Bila dipaksa maka ia akan mengambil sedikit makanan dengan ujung rumput lalu berkata, "Pergilah, secuil ini akan membuahkan kebajikan yang cukup untukmu."
Dengan cara itu, Jambuka hidup selama 55 tahun, telanjang dan hanya makan kotoran.
Pada suatu hari, Sang Buddha melihat dengan mata dewa-Nya bahwa dalam waktu dekat Jambuka akan memiliki kesempatan untuk mencapai kearahatan.
Malam harinya, Sang Buddha pergi ke tempat di mana Jambuka berada dan bertanya kepadanya tempat untuk bermalam. Jambuka menunjukkan kepada-Nya sebuah gua yang tak jauh dari lempengan batu tempatnya berada.
Selama masa pertama, kedua dan ketiga malam hari, 4 raja dewa surga Catur Maha Rajika; Sakka, raja dewa surga Trayastimsa; dan dewa Maha Brahma, datang untuk bersujud kepada Sang Buddha secara bergilir.
Selama semua kejadian itu, hutan terang menderang dan Jambuka melihat sinar cahaya sebanyak 3 kali. Pada pagi harinya, ia mendatangi Sang Buddha dan bertanya tentang cahaya-cahaya itu.
Saat diberitahukan tentang para dewa, Sakka dan Maha Brahma yang datang bersujud kepada Sang Buddha, Jambuka amat terkesan, dan berkata, "Kau pasti orang yang amat luar biasa sehingga para dewa, Sakka, dan Maha Brahma datang dan bersujud kepada-Mu.
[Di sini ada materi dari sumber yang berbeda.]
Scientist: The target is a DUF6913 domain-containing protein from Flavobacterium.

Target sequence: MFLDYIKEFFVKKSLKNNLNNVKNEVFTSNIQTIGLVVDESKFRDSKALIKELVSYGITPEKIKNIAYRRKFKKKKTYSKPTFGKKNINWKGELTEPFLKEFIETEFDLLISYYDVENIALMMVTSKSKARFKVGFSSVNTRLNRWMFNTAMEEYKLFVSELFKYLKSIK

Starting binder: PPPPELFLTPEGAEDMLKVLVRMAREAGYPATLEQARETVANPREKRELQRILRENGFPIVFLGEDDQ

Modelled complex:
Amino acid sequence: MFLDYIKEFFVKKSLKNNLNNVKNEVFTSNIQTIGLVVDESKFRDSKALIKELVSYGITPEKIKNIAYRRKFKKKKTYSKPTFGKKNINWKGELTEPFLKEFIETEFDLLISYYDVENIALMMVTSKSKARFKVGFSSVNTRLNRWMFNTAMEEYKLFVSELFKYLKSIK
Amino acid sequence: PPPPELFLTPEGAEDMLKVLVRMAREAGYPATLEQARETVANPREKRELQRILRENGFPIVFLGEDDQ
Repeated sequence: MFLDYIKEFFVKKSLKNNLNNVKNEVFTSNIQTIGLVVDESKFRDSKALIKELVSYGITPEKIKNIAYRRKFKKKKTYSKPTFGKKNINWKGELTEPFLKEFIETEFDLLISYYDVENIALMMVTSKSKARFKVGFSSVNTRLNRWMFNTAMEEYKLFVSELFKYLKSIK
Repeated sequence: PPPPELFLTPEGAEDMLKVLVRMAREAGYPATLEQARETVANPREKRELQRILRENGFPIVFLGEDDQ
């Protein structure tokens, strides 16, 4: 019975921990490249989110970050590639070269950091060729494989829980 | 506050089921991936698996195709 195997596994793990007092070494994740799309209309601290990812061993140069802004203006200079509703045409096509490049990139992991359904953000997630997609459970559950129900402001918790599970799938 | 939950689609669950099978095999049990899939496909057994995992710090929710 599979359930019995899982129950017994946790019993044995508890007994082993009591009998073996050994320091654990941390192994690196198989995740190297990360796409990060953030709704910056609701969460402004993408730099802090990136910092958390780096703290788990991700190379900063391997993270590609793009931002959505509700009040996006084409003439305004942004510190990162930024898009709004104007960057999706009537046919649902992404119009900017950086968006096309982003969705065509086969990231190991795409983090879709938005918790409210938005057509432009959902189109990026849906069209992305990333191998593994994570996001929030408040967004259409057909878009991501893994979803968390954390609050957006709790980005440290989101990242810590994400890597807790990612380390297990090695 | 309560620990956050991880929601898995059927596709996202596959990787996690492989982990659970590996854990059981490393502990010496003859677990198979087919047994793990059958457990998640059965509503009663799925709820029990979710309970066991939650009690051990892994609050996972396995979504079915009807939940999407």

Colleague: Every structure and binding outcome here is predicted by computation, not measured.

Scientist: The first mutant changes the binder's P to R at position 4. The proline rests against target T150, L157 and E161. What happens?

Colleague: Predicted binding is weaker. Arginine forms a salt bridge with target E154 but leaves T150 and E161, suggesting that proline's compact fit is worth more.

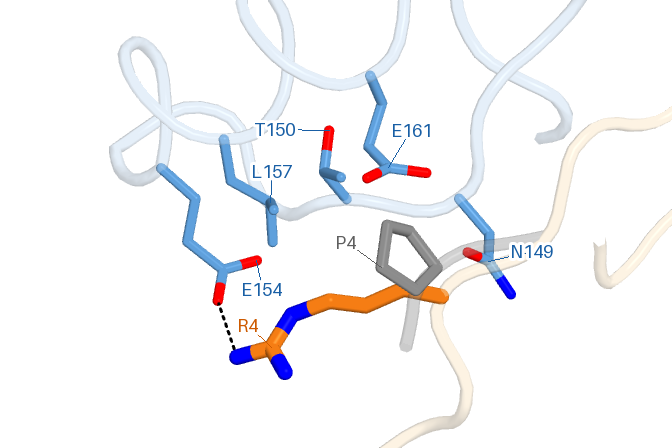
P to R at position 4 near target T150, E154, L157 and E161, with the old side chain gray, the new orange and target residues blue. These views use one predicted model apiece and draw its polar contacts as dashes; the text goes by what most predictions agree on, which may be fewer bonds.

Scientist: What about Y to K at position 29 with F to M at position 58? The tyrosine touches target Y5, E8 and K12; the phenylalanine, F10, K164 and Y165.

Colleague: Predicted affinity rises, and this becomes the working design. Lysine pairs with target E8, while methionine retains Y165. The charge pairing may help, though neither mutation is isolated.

Sedangkan aku, walaupun aku melatih pertapaan selama 55 tahun, hidup dengan udara dan berdiri dengan satu kaki, tidak ada dewa, atau Sakka, ataupun Maha Brahma yang datang menemuiku."
Sang Buddha berkata kepadanya, "Jambuka. Kau telah mengelabui orang-orang, namun kau tidak dapat mengelabui-Ku. Aku tahu bahwa selama 55 tahun kau memakan kotoran dan tidur di tanah."
Selanjutnya, Sang Buddha menjelaskan kepadanya bagaimana pada suatu kehidupannya di masa Kassapa Buddha, ia telah menghalangi seorang biksu untuk pergi bersamanya ke rumah seorang umat yang mengadakan persembahan dana makanan, serta bagaimana ia membuang makanan yang dititipkan untuk biksu itu. Karena perbuatan jahat itulah Jambuka harus memakan kotoran dan tidur di atas tanah.
Mendengar hal itu, Jambuka histeris dan ketakutan, dan bertobat karena bertindak jahat dan telah mengelabui orang-orang. Ia berlutut dan Sang Buddha memberikan kepadanya pakaian.
Sang Buddha lalu memberikan khotbah Dhamma, dan akhirnya Jambuka mencapai kearahatan dan bergabung dengan Sangha di situ juga.
Setelah kejadian itu, murid-murid Jambuka dari kerajaan Anga dan kerajaan Magadha tiba dan mereka terkejut melihat guru mereka bersama Sang Buddha. Biksu Jambuka lalu memberitahukan kepada murid-muridnya bahwa ia telah bergabung dengan Sangha dan ia sudah menjadi murid Sang Buddha.
Kepada murid-murid Kambuka, Sang Buddha berkata bahwa walaupun guru mereka telah hidup sederhana dengan memakan makanan sebanyak ujung rumput, namun itu tidak senilai dengan seperenambelas bagian dari kemajuan dan latihannya sekarang ini.
Lalu Sang Buddha mengucapkan ayat itu.